Here are this week’s reading links and fiscal facts:
Debt limit dealmaking is necessary and normal. As the Manhattan Institute’s Brian Riedl explains, all eight of the largest deficit-reduction laws since 1985 were attached to debt limit bills. A majority of likely voters, 74 percent, want President Biden to negotiate to find common ground on the upcoming debt limit, including reductions in government spending. Boccia argues that such a deal should include new limits on discretionary spending, mandatory spending cuts, and reforms to Medicare and Social Security put forth by an independent commission.
Boccia discusses the debt limit on CNBC’s Squawk Box here.
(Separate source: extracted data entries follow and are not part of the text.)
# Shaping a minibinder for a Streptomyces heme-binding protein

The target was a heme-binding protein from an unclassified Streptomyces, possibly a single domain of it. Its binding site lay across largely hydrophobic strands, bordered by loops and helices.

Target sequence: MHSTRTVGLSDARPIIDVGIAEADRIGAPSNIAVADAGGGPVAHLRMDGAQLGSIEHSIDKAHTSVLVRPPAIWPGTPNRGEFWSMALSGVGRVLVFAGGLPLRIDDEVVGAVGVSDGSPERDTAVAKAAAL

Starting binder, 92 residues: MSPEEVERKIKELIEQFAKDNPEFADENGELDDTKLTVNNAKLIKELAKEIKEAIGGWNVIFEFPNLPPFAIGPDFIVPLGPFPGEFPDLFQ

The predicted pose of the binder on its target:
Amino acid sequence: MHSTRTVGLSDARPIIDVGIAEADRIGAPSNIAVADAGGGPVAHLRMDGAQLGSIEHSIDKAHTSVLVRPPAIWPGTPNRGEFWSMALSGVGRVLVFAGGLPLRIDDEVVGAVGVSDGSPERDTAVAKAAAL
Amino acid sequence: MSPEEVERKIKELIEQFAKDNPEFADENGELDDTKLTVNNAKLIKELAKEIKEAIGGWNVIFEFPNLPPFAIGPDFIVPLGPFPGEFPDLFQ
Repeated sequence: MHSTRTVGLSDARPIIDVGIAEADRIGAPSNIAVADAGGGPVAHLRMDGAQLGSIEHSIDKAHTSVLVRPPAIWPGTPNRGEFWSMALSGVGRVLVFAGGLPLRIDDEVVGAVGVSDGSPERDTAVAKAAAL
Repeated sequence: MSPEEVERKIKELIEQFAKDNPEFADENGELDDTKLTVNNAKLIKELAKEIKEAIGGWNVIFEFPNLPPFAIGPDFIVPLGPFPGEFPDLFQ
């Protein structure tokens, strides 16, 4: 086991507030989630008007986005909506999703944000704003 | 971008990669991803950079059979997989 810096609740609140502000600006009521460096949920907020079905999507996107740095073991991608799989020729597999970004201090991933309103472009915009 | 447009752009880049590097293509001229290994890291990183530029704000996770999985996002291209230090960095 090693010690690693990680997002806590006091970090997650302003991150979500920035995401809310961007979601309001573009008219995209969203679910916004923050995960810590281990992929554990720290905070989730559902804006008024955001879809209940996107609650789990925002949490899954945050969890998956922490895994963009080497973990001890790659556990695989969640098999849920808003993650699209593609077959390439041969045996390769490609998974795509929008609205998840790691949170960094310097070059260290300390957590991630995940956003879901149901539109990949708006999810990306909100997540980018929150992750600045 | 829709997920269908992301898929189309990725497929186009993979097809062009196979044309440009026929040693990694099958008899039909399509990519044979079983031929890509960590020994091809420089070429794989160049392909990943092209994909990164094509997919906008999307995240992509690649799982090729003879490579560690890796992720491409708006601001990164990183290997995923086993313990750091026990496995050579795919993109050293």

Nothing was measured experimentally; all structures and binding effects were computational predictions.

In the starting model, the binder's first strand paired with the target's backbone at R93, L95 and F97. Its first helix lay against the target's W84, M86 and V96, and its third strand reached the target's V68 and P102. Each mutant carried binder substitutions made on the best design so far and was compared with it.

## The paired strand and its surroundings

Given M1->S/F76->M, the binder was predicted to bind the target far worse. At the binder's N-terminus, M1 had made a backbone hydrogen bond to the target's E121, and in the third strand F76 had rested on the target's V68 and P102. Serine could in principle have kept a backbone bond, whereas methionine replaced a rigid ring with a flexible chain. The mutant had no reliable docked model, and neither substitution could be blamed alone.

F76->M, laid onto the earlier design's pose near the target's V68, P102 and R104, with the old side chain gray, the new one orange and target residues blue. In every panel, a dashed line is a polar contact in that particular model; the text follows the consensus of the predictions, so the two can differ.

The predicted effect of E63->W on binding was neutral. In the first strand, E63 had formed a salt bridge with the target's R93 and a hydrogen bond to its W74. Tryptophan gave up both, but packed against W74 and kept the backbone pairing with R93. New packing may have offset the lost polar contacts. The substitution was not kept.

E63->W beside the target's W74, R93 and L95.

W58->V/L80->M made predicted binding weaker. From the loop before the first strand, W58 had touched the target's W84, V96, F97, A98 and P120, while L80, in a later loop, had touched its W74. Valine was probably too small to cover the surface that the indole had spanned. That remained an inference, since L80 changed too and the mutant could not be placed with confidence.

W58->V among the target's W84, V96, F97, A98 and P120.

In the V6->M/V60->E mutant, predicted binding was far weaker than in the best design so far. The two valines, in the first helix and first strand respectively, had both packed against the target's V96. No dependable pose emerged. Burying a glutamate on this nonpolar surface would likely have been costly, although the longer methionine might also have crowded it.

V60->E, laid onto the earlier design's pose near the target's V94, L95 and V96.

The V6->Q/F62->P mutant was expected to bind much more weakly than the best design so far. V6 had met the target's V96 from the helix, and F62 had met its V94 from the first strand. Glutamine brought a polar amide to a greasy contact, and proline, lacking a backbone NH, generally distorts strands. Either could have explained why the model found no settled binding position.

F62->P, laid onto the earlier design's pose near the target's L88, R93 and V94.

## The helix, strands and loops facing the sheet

The President must abide by the debt limit. According to some reports, Biden’s advisors are contemplating violating the congressional debt limit based on a “far-fetched interpretation of Section 4 of the 14th Amendment.” As Stanford Law Professor Michael McConnell explains, “Section 4 prevents the only institution of government that could deny the validity of the debt — namely, Congress — from doing so…even if the president were to issue new bonds without congressional authorization, the text of Section 4 makes plain that these bonds would not be constitutionally binding.”
Federal health spending is unsustainable. Paul Winfree, formerly at the Heritage Foundation, estimates that federal health spending will compromise the government’s ability to borrow money within the next 25 to 50 years. “This means that spending on federal health programs without structural reforms will significantly limit the federal government’s ability to take on additional debt to address a future economic recession, pandemic, war, or another adverse event.” Cato’s Michael Cannon lays out the case for limiting the growth of Medicare spending here.
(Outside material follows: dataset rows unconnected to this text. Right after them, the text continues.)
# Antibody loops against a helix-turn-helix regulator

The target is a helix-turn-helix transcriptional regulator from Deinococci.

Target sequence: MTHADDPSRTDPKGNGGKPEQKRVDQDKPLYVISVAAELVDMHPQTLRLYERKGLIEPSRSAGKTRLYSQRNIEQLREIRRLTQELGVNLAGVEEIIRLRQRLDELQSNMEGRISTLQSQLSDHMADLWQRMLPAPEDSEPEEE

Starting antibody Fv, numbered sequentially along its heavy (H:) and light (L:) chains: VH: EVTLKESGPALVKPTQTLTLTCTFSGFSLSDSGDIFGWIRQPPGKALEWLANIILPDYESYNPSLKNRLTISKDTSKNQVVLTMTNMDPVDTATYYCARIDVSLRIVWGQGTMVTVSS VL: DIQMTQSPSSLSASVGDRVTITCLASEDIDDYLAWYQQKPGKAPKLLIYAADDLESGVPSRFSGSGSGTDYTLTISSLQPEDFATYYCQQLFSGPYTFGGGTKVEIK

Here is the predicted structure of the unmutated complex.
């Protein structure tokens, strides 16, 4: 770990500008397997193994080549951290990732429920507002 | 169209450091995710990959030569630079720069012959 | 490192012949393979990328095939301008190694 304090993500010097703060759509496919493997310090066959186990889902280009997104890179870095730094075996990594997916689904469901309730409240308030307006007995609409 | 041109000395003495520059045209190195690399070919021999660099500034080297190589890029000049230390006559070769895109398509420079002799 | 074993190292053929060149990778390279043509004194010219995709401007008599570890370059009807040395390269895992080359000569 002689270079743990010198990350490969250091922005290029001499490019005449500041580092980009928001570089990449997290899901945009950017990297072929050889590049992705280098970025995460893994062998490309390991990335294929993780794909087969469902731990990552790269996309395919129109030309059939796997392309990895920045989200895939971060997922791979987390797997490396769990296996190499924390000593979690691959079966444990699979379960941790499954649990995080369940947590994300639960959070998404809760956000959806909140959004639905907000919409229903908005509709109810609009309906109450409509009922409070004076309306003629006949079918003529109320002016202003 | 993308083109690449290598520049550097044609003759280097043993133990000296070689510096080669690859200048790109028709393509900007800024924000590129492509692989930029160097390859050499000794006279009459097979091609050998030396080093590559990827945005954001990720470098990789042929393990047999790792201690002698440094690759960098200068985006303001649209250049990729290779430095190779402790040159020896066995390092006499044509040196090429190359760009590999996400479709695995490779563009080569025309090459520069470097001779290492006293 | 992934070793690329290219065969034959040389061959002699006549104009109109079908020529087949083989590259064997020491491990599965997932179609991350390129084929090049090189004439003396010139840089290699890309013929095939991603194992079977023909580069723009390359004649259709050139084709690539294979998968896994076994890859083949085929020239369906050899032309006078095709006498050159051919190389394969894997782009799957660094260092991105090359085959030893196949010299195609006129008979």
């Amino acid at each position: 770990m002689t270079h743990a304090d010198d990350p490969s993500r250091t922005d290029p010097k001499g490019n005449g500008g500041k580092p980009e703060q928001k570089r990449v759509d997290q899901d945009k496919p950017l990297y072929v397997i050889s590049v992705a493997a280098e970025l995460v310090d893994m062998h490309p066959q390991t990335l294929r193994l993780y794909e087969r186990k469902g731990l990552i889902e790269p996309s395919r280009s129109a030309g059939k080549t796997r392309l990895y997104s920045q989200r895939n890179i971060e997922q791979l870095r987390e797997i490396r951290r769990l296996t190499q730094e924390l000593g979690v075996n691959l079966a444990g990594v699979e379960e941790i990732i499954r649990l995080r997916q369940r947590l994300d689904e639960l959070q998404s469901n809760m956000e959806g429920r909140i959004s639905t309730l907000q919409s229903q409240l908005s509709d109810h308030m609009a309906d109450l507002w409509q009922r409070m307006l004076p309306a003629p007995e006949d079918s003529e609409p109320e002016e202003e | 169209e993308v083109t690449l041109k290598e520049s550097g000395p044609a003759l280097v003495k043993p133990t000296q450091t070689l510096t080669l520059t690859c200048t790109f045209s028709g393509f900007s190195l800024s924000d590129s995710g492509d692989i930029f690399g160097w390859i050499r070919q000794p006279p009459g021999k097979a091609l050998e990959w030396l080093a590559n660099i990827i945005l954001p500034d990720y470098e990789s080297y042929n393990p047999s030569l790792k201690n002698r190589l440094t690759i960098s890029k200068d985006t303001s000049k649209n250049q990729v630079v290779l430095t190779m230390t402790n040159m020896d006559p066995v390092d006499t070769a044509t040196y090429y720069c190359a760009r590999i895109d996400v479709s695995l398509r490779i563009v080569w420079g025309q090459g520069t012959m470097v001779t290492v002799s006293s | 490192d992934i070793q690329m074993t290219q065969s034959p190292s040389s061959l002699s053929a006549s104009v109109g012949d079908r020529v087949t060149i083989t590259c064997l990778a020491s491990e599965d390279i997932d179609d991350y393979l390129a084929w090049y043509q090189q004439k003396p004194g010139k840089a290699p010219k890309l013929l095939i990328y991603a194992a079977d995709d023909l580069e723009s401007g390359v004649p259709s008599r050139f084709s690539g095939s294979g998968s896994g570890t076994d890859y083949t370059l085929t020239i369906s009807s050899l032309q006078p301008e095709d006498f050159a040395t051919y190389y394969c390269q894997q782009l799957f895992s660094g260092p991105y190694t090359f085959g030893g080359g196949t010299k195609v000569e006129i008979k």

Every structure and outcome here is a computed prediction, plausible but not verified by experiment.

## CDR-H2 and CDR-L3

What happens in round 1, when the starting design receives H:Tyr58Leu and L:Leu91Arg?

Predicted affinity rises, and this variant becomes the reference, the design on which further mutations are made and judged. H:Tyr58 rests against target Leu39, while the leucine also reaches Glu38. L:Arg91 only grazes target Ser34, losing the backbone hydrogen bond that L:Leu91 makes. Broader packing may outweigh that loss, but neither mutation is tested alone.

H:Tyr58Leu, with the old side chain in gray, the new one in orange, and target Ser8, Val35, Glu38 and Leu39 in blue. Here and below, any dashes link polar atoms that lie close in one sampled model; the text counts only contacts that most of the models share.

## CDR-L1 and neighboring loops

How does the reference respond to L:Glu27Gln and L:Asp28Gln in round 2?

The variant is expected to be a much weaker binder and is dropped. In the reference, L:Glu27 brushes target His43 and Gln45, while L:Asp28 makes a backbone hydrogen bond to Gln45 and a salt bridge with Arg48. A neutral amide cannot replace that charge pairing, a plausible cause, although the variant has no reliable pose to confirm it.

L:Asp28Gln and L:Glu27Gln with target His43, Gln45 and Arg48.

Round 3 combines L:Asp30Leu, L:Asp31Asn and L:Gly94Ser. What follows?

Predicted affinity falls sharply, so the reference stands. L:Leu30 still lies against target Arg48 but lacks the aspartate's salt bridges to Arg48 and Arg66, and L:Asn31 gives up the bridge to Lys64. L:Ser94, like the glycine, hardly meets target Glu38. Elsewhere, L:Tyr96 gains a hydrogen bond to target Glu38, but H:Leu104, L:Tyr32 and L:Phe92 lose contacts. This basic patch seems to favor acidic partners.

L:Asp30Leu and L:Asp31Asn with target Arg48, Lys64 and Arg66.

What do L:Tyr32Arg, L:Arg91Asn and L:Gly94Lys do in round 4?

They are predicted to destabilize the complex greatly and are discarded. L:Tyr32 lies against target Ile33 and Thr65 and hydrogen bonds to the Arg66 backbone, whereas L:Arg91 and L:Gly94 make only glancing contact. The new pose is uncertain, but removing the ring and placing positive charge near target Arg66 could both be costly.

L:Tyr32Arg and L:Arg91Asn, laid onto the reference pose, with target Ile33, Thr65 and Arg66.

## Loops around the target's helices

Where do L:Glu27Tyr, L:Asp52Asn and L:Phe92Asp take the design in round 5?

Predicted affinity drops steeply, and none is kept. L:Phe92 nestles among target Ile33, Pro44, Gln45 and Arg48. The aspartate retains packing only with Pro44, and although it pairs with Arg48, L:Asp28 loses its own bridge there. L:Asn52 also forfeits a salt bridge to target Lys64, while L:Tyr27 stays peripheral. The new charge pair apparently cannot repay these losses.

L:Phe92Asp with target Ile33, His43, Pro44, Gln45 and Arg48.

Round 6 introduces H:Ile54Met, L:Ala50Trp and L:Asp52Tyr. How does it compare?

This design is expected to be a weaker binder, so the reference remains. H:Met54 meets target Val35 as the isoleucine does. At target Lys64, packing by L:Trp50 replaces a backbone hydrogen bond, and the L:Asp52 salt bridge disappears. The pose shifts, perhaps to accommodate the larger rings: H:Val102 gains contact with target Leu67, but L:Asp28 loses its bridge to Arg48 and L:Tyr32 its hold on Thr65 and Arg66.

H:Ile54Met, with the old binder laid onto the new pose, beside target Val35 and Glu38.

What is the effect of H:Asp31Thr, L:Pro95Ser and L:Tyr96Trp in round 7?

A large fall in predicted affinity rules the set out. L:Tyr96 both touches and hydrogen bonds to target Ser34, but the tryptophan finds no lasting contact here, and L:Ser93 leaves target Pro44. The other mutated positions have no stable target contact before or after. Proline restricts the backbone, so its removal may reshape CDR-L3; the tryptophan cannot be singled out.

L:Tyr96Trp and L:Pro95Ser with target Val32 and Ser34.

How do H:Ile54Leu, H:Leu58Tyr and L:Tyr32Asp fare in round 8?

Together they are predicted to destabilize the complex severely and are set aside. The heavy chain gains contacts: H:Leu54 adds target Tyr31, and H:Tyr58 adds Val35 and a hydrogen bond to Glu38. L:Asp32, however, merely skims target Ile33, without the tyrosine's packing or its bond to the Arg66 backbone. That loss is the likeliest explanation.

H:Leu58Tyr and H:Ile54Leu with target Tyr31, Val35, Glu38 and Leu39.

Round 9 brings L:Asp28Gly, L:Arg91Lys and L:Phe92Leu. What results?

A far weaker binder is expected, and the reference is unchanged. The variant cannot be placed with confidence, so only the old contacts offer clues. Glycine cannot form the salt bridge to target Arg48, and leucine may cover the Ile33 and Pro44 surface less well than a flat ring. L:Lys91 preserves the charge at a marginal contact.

The U.S. is among the most indebted governments in the world. According to the International Monetary Fund’s (IMF) measure of central government debt, the U.S. ranks 16th highest out of 164 countries with federal debt reaching 115 percent of gross domestic product (GDP). See the Tax Foundation’s chart below for a cross-national comparison. “In 2001, U.S. federal debt was 42 percent of GDP, lower than debt levels found in 100 other countries,” writes William McBride of the Tax Foundation. Boccia explains the long-term outlook of the country’s financial health here.